I dedicate this post to that once bronzed character of fame: Steve Austin.
As the New Year is on our front porch and knocking fiercely, we all have the opportunity to create new goals for ourselves. While looking in my journal today at church (I know, GREAT usage of time!), I realized that I only fished 19 creeks/lakes/rivers the WHOLE year! This makes 2006 an all-time low. At any other time and in any other circumstance, this would make me sad. This year, I'm happy that I didn't branch out as much geographically whilst waving a fly stick and in the pursuit of besting large salmonids. I hunkered down and learned so much from my education, and I wouldn't trade that for 300 days of amazing fishing.
So besides the obvious goal of exploring more rivers now that I have a marketable trade while paying back my college loans, I am fixin' to create a reachable fitness goal: To get a 6 pack and decrease my body fat percentage.

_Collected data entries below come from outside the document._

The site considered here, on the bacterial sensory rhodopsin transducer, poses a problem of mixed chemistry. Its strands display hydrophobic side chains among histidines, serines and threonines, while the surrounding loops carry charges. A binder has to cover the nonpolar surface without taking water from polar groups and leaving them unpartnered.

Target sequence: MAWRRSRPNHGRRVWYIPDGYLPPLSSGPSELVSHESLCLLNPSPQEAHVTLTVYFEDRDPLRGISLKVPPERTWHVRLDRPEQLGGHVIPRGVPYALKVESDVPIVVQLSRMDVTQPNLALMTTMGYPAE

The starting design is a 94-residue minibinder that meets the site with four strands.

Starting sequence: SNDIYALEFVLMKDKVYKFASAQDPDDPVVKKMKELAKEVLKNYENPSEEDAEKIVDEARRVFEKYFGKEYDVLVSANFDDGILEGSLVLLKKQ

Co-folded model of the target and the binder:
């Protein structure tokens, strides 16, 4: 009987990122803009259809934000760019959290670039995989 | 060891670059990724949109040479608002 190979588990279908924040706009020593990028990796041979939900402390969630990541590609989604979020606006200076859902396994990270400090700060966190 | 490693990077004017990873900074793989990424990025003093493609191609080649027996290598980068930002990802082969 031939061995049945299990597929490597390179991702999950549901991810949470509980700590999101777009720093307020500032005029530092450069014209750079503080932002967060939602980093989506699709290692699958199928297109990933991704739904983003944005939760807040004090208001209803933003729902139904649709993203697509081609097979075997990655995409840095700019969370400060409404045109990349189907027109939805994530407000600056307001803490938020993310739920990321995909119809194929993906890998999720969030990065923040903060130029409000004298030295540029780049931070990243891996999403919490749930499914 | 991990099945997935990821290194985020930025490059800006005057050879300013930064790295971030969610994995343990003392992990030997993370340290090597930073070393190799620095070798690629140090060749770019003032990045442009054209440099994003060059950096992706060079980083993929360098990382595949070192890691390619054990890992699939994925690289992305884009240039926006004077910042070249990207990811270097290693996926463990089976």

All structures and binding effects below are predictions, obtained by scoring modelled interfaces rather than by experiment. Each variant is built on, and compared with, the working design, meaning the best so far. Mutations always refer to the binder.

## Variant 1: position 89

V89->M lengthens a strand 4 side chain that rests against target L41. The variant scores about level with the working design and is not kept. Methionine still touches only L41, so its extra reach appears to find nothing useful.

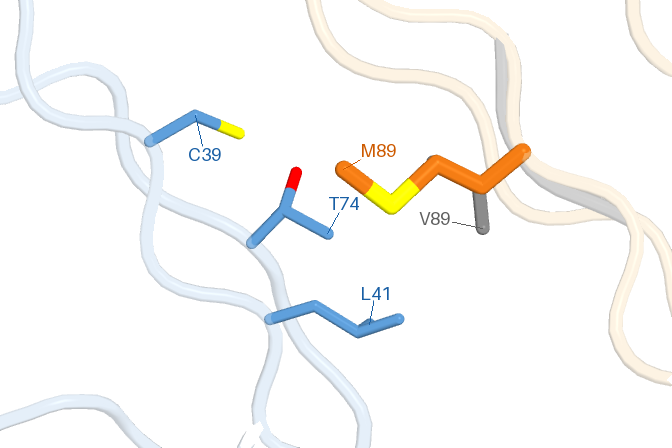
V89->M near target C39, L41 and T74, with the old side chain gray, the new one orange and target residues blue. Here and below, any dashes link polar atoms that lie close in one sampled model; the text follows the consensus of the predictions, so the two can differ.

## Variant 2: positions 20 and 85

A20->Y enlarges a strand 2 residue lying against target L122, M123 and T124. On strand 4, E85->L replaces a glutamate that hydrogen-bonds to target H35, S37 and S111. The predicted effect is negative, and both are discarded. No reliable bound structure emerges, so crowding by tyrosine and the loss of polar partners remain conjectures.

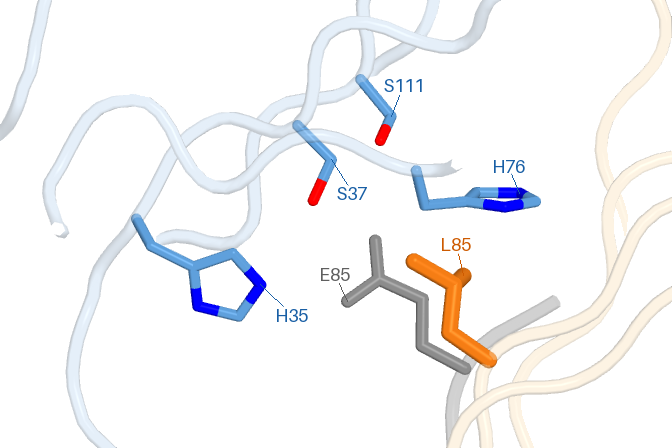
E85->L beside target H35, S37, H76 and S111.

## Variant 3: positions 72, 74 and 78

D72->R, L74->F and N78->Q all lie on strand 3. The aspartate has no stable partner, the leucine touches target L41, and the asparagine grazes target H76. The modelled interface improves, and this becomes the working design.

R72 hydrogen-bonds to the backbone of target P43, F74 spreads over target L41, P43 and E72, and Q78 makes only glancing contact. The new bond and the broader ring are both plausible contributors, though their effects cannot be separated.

I am a 6'5 195 lb 31 year old man. I believe my body fat % to be around 18%. I am focusing on dropping that fat and turning it into muscle. In fact, I would like to weigh about 210 by June of 2007. I believe that through a simple plan of hitting the gym 4 times a week, tackling the ever difficult "Herschel Walker workout" (300 pushups, 300 situps in 30 minutes) and running and swimming beyond my heart's desire will help me feel success. At that point that I can look into the mirror in 6 months and imagine the narrator from the 70's action series and hear him say: "Gentlemen, we can rebuild him. Better than he was before. Better…stronger…faster.”

This may mean putting down the Haagen-Daas for the extra bite and eating more peanut butter smothered bananas. But the way I look at it, I accomplished an educational goal that I thought impossible 2 years ago, so why not continue to propel myself into a better world? Why not continue to search through my life and discover either where the wells have run dry, or where there are NO wells to begin with? Might as well break out the shovel and startin diggin' for the jewels of self-discovery, accomplishments and a greater sense of self that will enrich my life and continue to bring me happiness.

"We have the technology. We have the capability to make the world’s first progressive man. Kevin Wright will be that man."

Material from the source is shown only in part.